What is expected
In the listing below, find every line with the string "makes" and pull it out.

Entries supplied
++++++++
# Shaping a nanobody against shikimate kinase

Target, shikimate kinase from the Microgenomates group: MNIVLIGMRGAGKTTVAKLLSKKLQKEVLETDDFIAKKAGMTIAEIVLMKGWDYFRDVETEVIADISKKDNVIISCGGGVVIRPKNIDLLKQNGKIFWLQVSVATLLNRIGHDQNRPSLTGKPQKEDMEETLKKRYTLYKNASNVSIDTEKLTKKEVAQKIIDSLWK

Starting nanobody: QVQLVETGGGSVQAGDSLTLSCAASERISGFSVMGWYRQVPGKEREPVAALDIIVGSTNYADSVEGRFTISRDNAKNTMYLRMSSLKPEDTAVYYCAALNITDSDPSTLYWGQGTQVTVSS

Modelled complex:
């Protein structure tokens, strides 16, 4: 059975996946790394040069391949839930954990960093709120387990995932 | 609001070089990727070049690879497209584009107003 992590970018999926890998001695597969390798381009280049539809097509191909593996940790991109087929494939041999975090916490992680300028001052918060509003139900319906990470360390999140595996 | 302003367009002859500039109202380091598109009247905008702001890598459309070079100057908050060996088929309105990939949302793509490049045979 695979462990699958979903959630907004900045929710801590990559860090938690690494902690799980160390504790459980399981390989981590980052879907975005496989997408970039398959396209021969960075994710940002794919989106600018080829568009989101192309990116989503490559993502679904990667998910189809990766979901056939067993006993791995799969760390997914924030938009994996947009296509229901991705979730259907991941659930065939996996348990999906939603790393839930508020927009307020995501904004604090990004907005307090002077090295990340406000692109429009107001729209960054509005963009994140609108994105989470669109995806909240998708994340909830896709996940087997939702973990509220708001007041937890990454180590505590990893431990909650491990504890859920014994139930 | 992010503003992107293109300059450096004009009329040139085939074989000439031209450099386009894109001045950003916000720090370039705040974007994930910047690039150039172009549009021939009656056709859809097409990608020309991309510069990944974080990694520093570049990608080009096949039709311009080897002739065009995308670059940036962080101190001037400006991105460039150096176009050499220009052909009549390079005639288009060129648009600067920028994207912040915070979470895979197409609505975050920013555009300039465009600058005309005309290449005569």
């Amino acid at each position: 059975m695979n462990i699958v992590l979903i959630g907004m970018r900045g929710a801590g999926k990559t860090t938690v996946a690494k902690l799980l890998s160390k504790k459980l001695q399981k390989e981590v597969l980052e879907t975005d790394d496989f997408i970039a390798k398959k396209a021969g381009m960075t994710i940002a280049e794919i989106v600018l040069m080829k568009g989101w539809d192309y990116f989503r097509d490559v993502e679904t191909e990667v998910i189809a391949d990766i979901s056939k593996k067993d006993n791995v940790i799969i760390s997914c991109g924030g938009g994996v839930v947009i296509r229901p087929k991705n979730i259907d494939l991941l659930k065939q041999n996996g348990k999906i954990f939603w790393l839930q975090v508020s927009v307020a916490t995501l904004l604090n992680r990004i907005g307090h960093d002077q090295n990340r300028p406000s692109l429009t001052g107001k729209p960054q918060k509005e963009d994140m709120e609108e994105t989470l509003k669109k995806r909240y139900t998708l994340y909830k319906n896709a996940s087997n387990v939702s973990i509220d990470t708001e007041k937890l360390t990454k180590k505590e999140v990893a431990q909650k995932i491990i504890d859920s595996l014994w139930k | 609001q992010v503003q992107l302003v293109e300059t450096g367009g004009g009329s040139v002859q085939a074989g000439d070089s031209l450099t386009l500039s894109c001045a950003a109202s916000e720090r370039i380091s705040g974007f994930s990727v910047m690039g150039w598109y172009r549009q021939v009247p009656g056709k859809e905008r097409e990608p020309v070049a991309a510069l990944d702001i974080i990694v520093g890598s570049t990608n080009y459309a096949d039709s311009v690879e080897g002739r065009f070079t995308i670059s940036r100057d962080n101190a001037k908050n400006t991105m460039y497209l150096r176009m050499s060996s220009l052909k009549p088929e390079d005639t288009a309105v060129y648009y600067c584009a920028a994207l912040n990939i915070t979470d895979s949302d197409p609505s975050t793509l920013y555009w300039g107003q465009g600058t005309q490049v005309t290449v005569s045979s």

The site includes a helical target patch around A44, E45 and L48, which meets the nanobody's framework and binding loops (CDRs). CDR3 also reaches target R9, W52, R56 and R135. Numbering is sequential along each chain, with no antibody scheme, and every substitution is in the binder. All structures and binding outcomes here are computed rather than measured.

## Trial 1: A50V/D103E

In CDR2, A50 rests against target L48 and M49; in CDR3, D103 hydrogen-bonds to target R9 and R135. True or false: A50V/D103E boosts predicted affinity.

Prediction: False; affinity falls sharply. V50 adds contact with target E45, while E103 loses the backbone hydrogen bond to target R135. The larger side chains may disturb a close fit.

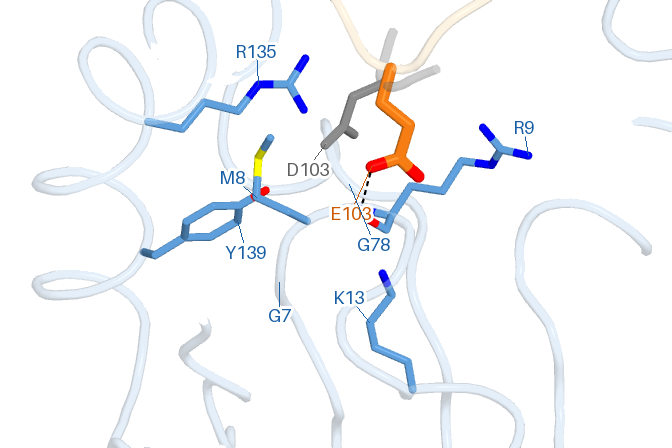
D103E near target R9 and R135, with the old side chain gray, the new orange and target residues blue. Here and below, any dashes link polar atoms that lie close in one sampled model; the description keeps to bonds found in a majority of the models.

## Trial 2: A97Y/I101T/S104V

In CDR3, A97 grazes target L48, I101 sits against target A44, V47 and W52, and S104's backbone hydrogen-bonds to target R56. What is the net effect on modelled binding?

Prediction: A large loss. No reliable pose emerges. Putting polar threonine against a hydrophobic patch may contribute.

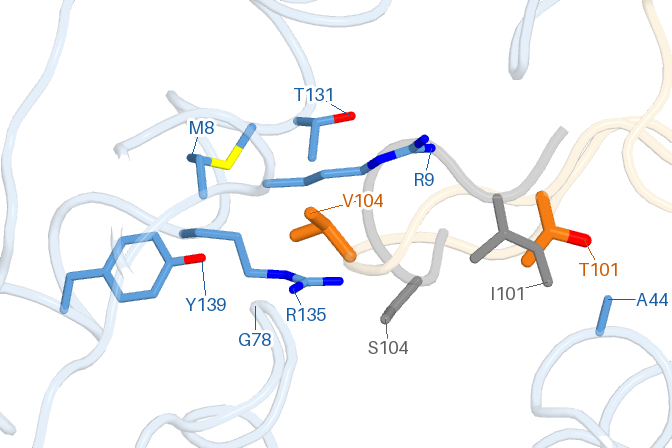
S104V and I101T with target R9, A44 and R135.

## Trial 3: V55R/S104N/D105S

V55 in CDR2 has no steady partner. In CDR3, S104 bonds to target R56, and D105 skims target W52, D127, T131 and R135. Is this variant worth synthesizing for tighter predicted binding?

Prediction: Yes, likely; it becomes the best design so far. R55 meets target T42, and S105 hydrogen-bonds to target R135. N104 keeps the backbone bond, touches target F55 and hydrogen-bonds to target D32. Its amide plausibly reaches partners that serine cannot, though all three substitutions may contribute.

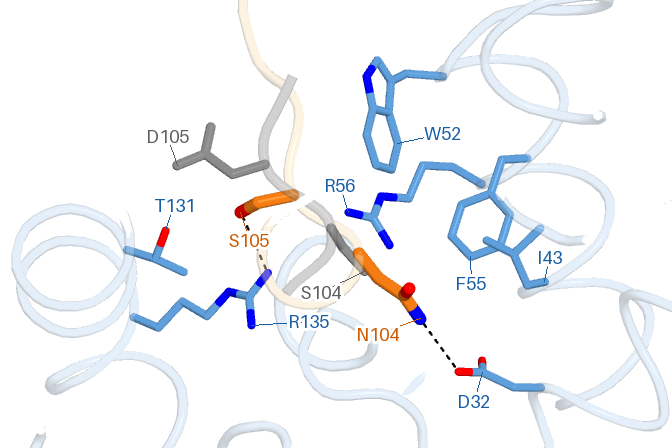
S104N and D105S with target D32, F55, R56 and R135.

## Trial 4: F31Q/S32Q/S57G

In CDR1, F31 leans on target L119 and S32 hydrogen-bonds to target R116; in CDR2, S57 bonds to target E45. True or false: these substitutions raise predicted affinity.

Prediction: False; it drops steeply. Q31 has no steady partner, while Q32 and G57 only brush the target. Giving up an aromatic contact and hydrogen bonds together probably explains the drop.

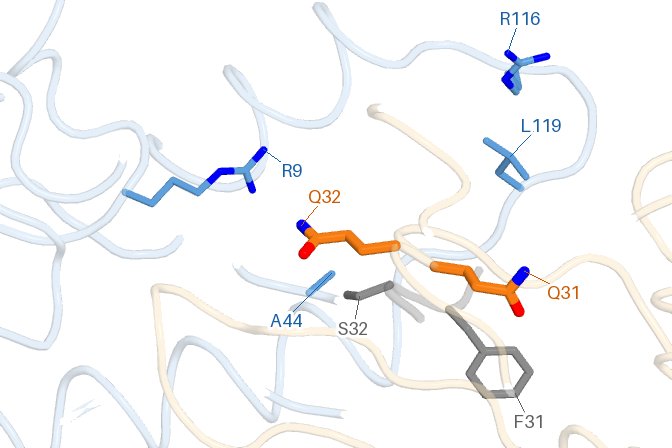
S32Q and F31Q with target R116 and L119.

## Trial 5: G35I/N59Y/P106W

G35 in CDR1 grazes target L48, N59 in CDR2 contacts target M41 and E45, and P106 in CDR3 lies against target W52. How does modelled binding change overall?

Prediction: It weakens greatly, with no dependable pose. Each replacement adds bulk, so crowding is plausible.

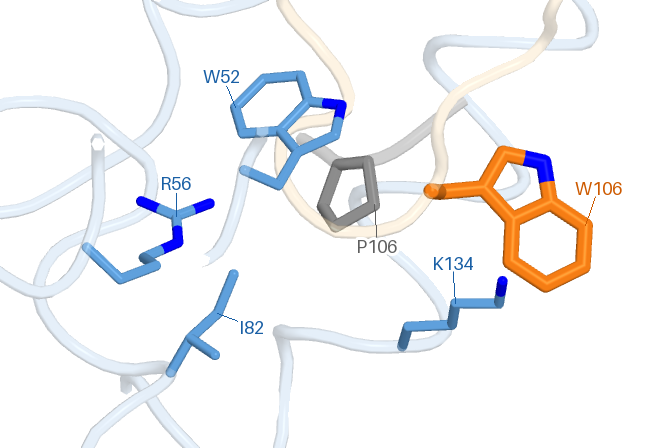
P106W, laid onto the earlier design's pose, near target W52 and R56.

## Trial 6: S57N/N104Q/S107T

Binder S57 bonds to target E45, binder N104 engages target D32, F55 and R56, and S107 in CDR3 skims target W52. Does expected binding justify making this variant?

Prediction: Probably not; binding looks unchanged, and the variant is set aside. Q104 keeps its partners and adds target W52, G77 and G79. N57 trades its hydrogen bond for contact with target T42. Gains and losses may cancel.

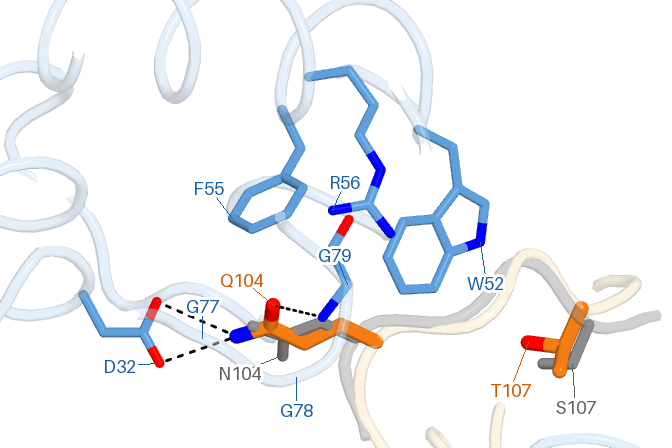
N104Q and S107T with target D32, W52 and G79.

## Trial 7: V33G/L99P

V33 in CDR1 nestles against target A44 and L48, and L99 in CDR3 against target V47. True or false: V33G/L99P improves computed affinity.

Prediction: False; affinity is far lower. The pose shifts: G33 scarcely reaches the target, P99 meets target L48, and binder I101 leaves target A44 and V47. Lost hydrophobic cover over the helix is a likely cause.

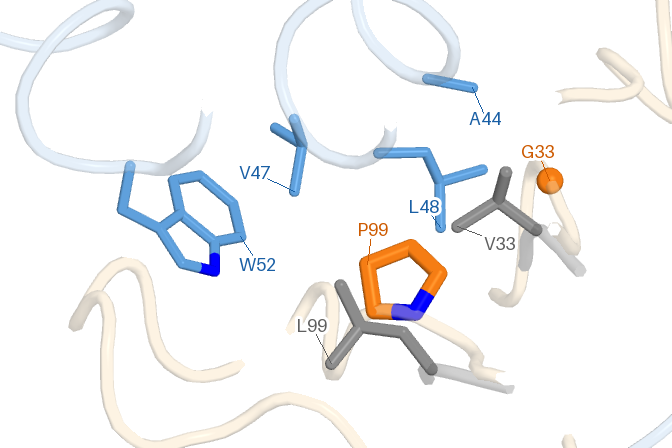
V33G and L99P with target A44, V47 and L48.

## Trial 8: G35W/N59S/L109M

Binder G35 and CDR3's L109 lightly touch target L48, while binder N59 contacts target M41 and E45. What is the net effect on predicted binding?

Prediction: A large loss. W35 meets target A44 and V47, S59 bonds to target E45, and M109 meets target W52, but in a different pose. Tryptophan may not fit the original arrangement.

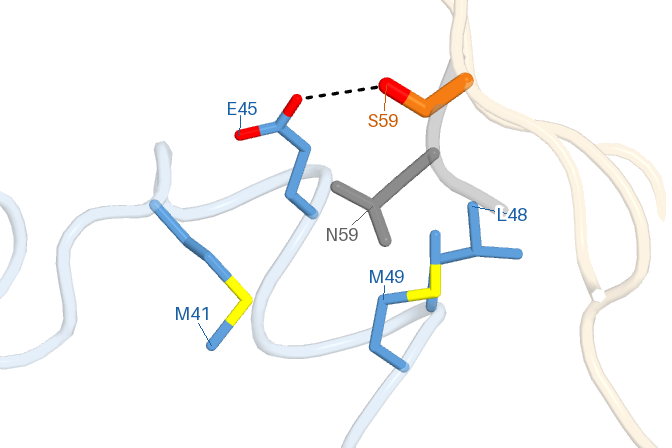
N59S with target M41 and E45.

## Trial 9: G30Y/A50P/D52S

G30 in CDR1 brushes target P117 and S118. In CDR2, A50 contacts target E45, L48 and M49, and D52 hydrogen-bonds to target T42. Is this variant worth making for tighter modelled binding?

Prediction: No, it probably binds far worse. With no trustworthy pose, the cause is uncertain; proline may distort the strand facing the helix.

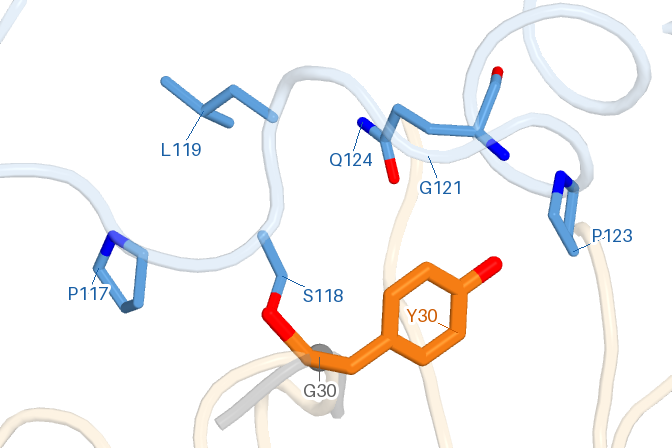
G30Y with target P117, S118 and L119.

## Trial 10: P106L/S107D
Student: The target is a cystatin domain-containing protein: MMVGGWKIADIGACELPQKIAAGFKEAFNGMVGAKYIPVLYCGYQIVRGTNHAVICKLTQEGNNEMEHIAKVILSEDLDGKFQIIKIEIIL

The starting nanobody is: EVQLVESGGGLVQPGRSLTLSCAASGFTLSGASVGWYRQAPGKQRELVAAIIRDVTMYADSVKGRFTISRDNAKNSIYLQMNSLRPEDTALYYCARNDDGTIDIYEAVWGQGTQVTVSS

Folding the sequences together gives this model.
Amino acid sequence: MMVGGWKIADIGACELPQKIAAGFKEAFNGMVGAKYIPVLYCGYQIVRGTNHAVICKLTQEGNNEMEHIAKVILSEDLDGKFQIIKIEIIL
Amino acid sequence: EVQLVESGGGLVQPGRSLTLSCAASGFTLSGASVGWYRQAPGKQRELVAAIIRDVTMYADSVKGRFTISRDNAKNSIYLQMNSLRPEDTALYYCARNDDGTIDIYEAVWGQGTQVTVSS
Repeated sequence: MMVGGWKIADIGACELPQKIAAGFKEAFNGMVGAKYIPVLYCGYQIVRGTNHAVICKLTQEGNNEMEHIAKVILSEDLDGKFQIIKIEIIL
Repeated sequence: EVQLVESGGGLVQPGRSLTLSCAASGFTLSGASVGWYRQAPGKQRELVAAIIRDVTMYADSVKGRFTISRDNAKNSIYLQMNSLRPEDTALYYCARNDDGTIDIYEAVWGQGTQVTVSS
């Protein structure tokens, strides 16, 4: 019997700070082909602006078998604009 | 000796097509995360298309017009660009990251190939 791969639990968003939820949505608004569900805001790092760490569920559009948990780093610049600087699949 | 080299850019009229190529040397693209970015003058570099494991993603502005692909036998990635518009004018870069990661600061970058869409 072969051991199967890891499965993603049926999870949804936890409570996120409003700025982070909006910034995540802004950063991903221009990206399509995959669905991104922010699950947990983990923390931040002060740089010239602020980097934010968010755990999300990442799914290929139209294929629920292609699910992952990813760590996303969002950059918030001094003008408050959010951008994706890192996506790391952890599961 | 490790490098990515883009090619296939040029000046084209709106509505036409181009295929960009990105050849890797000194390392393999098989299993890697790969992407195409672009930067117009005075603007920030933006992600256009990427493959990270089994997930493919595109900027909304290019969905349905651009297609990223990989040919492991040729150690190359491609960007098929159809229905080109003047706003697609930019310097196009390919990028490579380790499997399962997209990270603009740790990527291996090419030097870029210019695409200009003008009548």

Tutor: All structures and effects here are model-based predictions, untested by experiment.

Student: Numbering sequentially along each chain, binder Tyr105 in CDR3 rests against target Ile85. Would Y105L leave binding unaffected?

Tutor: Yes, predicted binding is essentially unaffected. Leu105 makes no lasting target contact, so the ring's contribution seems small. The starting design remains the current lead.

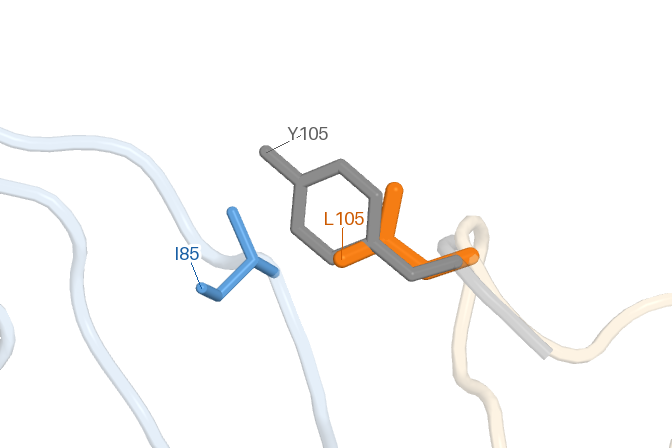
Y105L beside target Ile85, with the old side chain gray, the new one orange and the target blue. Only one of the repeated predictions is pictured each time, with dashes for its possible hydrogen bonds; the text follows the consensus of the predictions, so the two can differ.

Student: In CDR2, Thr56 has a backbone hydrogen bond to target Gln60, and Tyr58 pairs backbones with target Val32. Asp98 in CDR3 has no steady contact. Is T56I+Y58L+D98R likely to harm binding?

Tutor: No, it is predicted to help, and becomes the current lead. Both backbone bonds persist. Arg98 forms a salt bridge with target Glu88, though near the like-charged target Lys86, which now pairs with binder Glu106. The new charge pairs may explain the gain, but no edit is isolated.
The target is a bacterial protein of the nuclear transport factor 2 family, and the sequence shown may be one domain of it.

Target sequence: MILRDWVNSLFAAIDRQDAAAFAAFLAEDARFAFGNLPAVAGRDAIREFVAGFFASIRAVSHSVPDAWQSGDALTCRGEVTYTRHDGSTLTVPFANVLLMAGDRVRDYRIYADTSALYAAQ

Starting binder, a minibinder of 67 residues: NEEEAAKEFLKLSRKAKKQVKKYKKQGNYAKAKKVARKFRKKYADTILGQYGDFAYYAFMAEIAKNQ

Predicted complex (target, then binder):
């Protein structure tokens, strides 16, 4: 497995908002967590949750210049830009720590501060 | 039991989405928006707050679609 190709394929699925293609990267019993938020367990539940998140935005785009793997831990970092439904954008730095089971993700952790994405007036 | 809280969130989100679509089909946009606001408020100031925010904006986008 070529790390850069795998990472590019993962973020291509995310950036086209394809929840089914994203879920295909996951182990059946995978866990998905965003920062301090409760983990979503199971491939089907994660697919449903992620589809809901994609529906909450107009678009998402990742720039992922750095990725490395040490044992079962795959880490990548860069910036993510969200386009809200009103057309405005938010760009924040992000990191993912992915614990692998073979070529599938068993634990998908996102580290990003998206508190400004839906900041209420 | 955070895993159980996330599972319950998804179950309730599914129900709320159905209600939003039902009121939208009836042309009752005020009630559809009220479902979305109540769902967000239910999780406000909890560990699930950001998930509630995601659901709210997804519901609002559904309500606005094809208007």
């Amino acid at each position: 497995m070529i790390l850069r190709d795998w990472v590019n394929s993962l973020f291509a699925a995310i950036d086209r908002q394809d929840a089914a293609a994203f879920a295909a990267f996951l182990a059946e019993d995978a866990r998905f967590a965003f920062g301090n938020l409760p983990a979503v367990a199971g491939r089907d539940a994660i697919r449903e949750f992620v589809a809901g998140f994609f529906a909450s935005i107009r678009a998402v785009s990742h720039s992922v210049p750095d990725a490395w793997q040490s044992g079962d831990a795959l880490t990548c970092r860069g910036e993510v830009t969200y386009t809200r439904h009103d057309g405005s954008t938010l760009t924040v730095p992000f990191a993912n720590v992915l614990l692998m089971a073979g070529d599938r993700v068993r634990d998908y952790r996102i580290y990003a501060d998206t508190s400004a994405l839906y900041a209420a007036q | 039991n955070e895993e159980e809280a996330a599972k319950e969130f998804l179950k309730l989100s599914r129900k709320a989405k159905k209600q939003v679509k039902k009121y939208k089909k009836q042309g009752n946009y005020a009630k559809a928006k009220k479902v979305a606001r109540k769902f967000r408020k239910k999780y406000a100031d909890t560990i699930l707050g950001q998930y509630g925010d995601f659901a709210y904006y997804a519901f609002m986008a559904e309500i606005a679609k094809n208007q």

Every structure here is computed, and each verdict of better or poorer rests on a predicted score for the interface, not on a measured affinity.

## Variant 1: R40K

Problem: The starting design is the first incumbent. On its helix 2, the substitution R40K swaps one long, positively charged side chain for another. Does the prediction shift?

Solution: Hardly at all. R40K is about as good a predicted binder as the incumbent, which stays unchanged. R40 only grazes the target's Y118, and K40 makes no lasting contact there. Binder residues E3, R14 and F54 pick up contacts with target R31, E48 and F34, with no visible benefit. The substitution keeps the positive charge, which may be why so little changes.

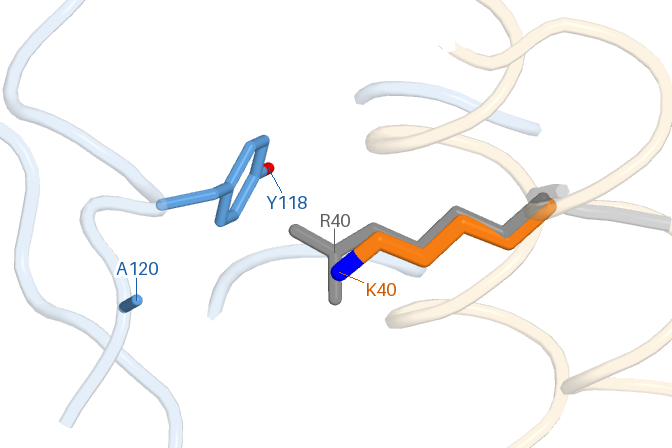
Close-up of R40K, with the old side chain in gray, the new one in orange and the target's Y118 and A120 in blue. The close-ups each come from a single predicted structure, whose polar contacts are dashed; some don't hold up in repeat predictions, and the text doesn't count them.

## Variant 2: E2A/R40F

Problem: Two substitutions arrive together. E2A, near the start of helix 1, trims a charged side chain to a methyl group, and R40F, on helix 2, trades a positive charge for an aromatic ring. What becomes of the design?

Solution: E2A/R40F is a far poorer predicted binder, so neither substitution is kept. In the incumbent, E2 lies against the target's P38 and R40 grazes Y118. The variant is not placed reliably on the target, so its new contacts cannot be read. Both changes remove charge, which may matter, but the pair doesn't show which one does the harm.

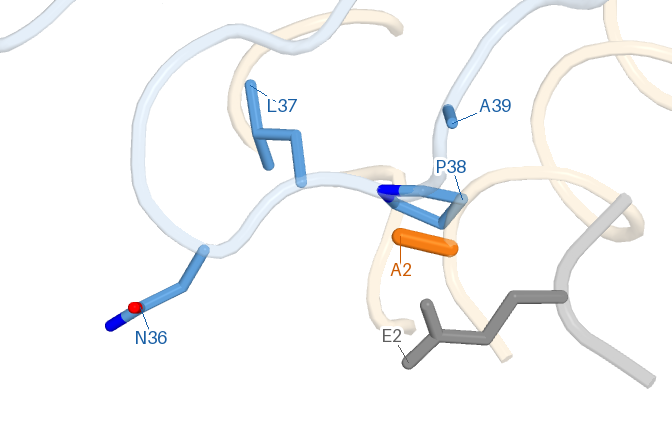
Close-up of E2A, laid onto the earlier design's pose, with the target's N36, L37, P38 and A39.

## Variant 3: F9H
++++++++
Solved problem
Tutor: Yes, predicted binding is essentially unaffected. Leu105 makes no lasting target contact, so the ring's contribution seems small. The starting design remains the current lead.
Solution: Hardly at all. R40K is about as good a predicted binder as the incumbent, which stays unchanged. R40 only grazes the target's Y118, and K40 makes no lasting contact there. Binder residues E3, R14 and F54 pick up contacts with target R31, E48 and F34, with no visible benefit. The substitution keeps the positive charge, which may be why so little changes.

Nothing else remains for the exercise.